Per la cosiddetta mini imu è scattata di recente la mini-proroga che ha spostato la data ultima per il versamento al 24 gennaio del 2014. Pur tuttavia trattasi di un termine troppo ravvicinato visto che non è detto che tutti i Comuni, dove la mini-Imu si dovrà pagare, probabilmente faranno in tempo ad inviare i bollettini precompilati.

Che fare allora? Ebbene, al riguardo Adusbef e Federconsumatori invitano i cittadini interessati al pagamento dell'imposta adottando il 'fai da te' qualora entro il prossimo 18 gennaio del 2014 i bollettini precompilati non fossero ancora arrivati.

In pratica la raccomandazione è quella di appoggiarsi per fare i calcoli, ad esempio, ad un Centro di assistenza fiscale (Caf) oppure al proprio commercialista di fiducia.

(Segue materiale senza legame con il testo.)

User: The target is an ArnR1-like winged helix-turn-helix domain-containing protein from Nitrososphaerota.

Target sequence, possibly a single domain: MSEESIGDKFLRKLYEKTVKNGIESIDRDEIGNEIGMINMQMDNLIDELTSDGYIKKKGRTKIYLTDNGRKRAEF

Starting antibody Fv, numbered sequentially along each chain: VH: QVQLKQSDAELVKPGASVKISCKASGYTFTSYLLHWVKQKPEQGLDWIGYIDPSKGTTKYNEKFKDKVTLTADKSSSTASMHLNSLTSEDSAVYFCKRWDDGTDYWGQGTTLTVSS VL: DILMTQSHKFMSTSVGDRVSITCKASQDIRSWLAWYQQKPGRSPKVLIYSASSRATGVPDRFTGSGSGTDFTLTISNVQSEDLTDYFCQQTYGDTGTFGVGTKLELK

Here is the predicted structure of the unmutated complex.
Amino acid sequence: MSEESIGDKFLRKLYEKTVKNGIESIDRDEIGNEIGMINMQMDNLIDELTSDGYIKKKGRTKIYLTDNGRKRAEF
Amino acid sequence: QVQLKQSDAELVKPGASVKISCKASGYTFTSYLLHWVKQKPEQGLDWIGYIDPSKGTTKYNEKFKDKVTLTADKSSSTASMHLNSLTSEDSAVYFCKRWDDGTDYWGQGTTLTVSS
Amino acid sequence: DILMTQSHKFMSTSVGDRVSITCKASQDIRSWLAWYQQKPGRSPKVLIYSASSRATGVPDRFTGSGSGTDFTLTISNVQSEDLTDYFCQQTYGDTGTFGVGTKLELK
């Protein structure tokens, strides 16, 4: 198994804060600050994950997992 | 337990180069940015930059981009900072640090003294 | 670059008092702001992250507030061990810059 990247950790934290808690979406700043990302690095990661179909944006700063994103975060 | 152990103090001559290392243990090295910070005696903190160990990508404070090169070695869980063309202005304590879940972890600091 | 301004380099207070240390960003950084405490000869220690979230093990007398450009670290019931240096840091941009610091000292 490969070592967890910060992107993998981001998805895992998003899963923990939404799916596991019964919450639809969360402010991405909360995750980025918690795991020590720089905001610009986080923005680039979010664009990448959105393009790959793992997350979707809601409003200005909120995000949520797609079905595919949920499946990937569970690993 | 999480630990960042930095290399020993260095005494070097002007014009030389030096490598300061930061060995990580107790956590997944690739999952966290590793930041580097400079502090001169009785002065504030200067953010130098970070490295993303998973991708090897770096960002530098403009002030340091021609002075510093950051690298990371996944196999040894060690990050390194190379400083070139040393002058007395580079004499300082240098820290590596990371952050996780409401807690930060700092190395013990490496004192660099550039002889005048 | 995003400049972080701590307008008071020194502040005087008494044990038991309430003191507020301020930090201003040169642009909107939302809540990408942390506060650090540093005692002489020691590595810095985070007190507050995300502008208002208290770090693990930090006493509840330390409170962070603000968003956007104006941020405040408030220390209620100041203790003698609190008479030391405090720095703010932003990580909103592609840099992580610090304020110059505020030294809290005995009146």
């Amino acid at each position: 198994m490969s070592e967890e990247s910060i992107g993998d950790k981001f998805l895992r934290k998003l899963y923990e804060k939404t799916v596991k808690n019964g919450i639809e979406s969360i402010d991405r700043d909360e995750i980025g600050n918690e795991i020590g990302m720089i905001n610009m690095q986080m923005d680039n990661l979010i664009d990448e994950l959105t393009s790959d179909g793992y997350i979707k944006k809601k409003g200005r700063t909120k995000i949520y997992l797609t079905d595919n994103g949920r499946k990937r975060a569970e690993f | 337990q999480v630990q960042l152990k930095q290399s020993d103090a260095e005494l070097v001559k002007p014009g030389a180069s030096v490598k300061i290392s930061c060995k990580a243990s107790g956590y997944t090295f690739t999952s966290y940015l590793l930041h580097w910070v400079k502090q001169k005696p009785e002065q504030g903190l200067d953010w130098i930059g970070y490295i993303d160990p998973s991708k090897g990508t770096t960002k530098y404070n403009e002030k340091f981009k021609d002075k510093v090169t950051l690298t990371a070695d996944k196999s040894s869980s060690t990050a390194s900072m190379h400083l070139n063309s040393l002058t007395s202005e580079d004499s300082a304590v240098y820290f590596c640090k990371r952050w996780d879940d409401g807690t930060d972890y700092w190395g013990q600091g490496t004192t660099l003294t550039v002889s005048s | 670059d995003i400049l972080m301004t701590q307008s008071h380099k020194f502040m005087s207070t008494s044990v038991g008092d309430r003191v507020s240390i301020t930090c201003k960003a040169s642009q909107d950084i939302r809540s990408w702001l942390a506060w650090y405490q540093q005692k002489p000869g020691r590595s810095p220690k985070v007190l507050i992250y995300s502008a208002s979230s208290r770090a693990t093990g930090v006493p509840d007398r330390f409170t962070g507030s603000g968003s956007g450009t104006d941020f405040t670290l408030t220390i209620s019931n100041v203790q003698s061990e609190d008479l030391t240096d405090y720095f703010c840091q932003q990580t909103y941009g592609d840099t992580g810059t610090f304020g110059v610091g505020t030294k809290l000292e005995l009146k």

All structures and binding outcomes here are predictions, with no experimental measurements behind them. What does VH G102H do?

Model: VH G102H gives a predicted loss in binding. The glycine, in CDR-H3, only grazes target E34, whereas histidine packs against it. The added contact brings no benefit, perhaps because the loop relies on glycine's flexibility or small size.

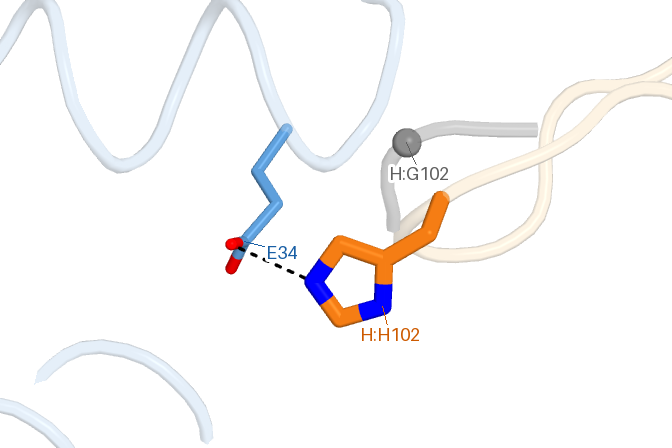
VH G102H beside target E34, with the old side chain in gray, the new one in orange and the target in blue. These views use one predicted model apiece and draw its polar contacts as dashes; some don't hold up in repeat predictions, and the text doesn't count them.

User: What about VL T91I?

Questo però non toglie il fatto che i proprietari di abitazione siano in ansia, confusi e disorientati, e che il Governo anche stavolta non è che stia agevolando i cittadini.

Di riflesso, le due Associazioni dei Consumatori, nel caso in cui i bollettini precompilati non dovessero arrivare in tempo, già da ora non escludono la possibilità che possano partire dei ricorsi collettivi presso le commissioni Tributarie competenti.

Questo al fine di evitare oltre al danno del mancato arrivo del bollettino precompilato, anche la beffa di dover poi pagare la mini Imu con le sanzioni pecuniarie. Ed in ogni caso è bene visitare in questi giorni il sito Internet del proprio Comune al fine di seguire costantemente l'evolversi della situazione.